Brain tumour awareness month

We're nearing the end of brain tumour awareness month and, to be honest, it all feels a bit raw. For today, it's two years since Tim died. It's been a tough month.

Training has been slow. My writing's felt wooden. I've suffered from insomnia and managed on nights of four hours' sleep. Needless to say comfort eating has returned, shaking hands, racing heart and all the other things that go with grief and anxiety.

But I'm determined to get back up again. I'm better than this time last year. At least I've managed some walks - not as many as I'd scheduled and my longest only seven miles - but it's a start. I'll get back on the diet as I know I feel better for it. And I'll try to shrug off March and make a note for next year not to plan too much because it might be a tricky month.

I'm looking forward. Trying not to look back. This time next year I'll be fit enough for the trek. My new hiking boots will be worn in and my supplies at the ready. For in just a couple of days I'll be taking the train to Heathrow (I think) to meet with my other trekking partners and jetting off to the Dead Sea. It's scary. But I've learned during this last two years that sometimes being scared is a good thing.

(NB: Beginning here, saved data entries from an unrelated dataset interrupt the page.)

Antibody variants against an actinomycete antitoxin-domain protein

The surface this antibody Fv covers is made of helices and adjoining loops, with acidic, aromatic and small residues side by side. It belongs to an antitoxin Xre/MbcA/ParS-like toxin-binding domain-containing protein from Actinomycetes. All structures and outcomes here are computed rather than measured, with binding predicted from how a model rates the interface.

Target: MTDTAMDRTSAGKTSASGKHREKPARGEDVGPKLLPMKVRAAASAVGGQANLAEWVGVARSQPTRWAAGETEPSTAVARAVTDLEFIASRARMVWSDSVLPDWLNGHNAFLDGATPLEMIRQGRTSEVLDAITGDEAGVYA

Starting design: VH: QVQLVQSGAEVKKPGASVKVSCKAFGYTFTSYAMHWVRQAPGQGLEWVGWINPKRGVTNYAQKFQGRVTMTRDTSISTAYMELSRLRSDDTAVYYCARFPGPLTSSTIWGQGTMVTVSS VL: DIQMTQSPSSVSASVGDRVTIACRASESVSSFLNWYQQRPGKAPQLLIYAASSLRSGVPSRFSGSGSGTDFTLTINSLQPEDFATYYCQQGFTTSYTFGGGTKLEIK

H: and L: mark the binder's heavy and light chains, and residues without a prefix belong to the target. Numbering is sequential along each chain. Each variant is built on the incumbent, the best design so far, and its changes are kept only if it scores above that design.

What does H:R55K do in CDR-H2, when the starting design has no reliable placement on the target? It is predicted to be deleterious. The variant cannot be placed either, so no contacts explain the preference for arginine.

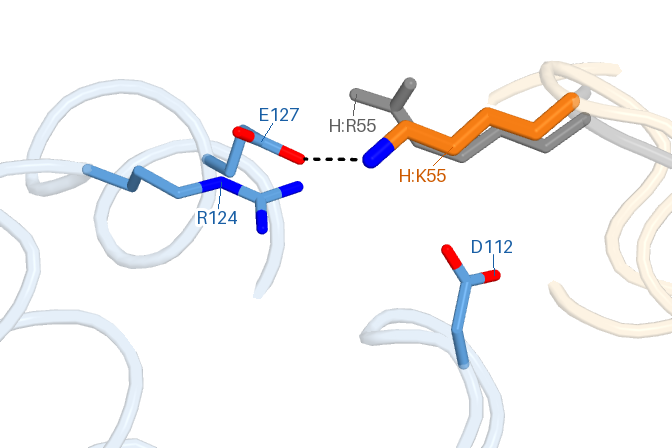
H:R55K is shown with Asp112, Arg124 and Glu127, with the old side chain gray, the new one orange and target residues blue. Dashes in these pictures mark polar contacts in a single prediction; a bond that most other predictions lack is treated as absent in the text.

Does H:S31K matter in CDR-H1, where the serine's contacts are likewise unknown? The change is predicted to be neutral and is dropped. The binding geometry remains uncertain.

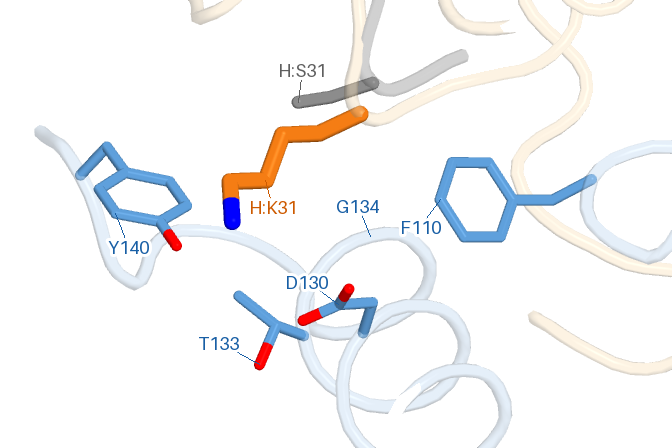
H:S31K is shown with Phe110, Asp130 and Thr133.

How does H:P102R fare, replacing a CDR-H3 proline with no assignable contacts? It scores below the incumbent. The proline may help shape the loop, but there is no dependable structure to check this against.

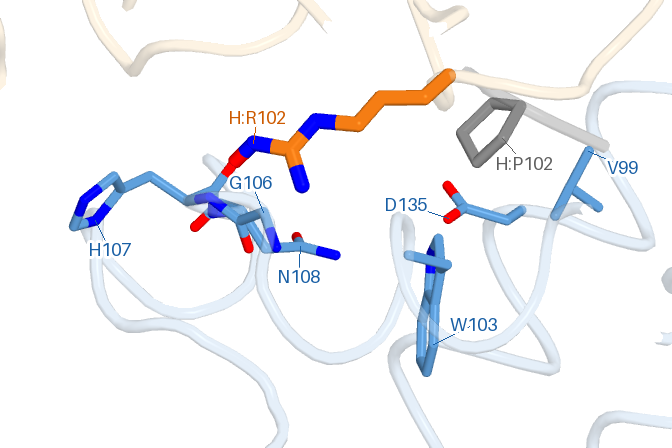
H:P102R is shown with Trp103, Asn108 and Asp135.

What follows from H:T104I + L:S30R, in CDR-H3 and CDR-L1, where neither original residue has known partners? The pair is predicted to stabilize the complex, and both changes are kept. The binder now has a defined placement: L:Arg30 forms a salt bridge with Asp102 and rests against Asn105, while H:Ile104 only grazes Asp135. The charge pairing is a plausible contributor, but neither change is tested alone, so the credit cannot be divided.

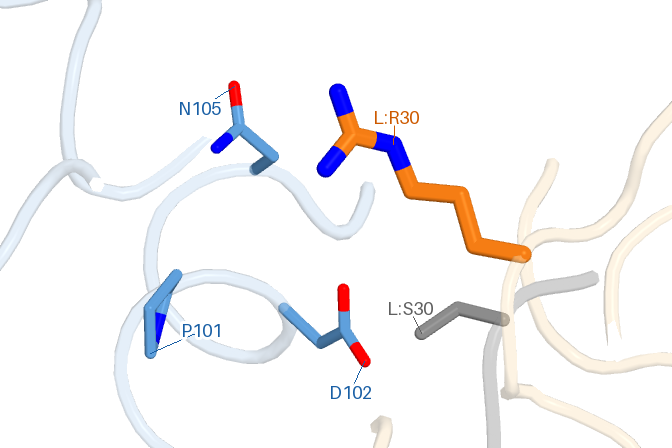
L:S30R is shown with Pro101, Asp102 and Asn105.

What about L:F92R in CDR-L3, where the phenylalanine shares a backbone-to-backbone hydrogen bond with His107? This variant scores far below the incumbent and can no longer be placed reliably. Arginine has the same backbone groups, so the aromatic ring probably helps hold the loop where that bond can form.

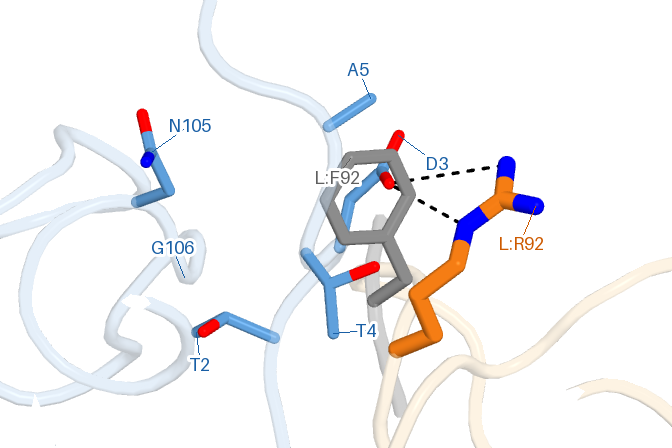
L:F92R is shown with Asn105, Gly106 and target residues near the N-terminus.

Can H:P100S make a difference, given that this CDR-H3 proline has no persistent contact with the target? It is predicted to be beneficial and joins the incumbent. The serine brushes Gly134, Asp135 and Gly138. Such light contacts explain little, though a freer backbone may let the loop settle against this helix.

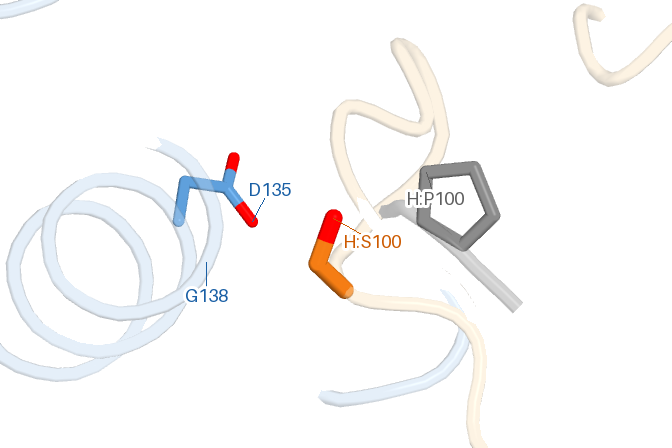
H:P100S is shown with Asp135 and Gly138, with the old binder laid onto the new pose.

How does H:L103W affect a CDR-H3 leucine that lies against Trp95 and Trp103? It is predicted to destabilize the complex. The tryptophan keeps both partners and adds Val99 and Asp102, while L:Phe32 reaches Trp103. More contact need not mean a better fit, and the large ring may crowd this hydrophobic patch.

And speaking of trekking partners - I've met (on social media) another lady who's signed up. I'd hoped we might be training partners but it turns out she lives in the Outer Hebrides....and I'm here in Essex. Before we knew that lockdown would last forever (well, it feels like it), I'd hoped to get up to her part of the world with Molly and Jesamine. Now I'm not so sure. I hear that most campsites are booked up and I think the roads will be busy. It's a shame - I could do with all the hills to help with my training!

As it's brain tumour awareness month, it seems appropriate to launch my Just Giving page. It feels really cheeky asking people to donate - asking for things doesn't come easily to me. I used to drive Tim crazy with it: 'Why don't you just ask, if you need my help?' He'd shake his head in despair. I don't know why I find it difficult to ask for help but I'm learning. Anyway, on this occasion I'm finding it easier because I'm not personally asking for your help. The whole point of this is to raise money for The Brain Tumour Charity. When Tim was diagnosed, a doctor explained to me that brain tumour research is at the same place that breast cancer research was thirty years ago. In other words, if the research had been further on, Tim might have stood a chance. If not survived, then maybe had a few more years. How wonderful would that have been? He might have at least retired from work.....

Anyway, I can't think of the 'what-ifs'. They set off a flow-chart in my head that drives me crazy. It's all about looking forward now that March is nearly over.

If you can spare a little (perhaps the price of a coffee?) I'd be so grateful. If you can't, then not to worry - these are tough times.

Whether you can spare a little or not, I hope you can be with me on my journey, cheering me on.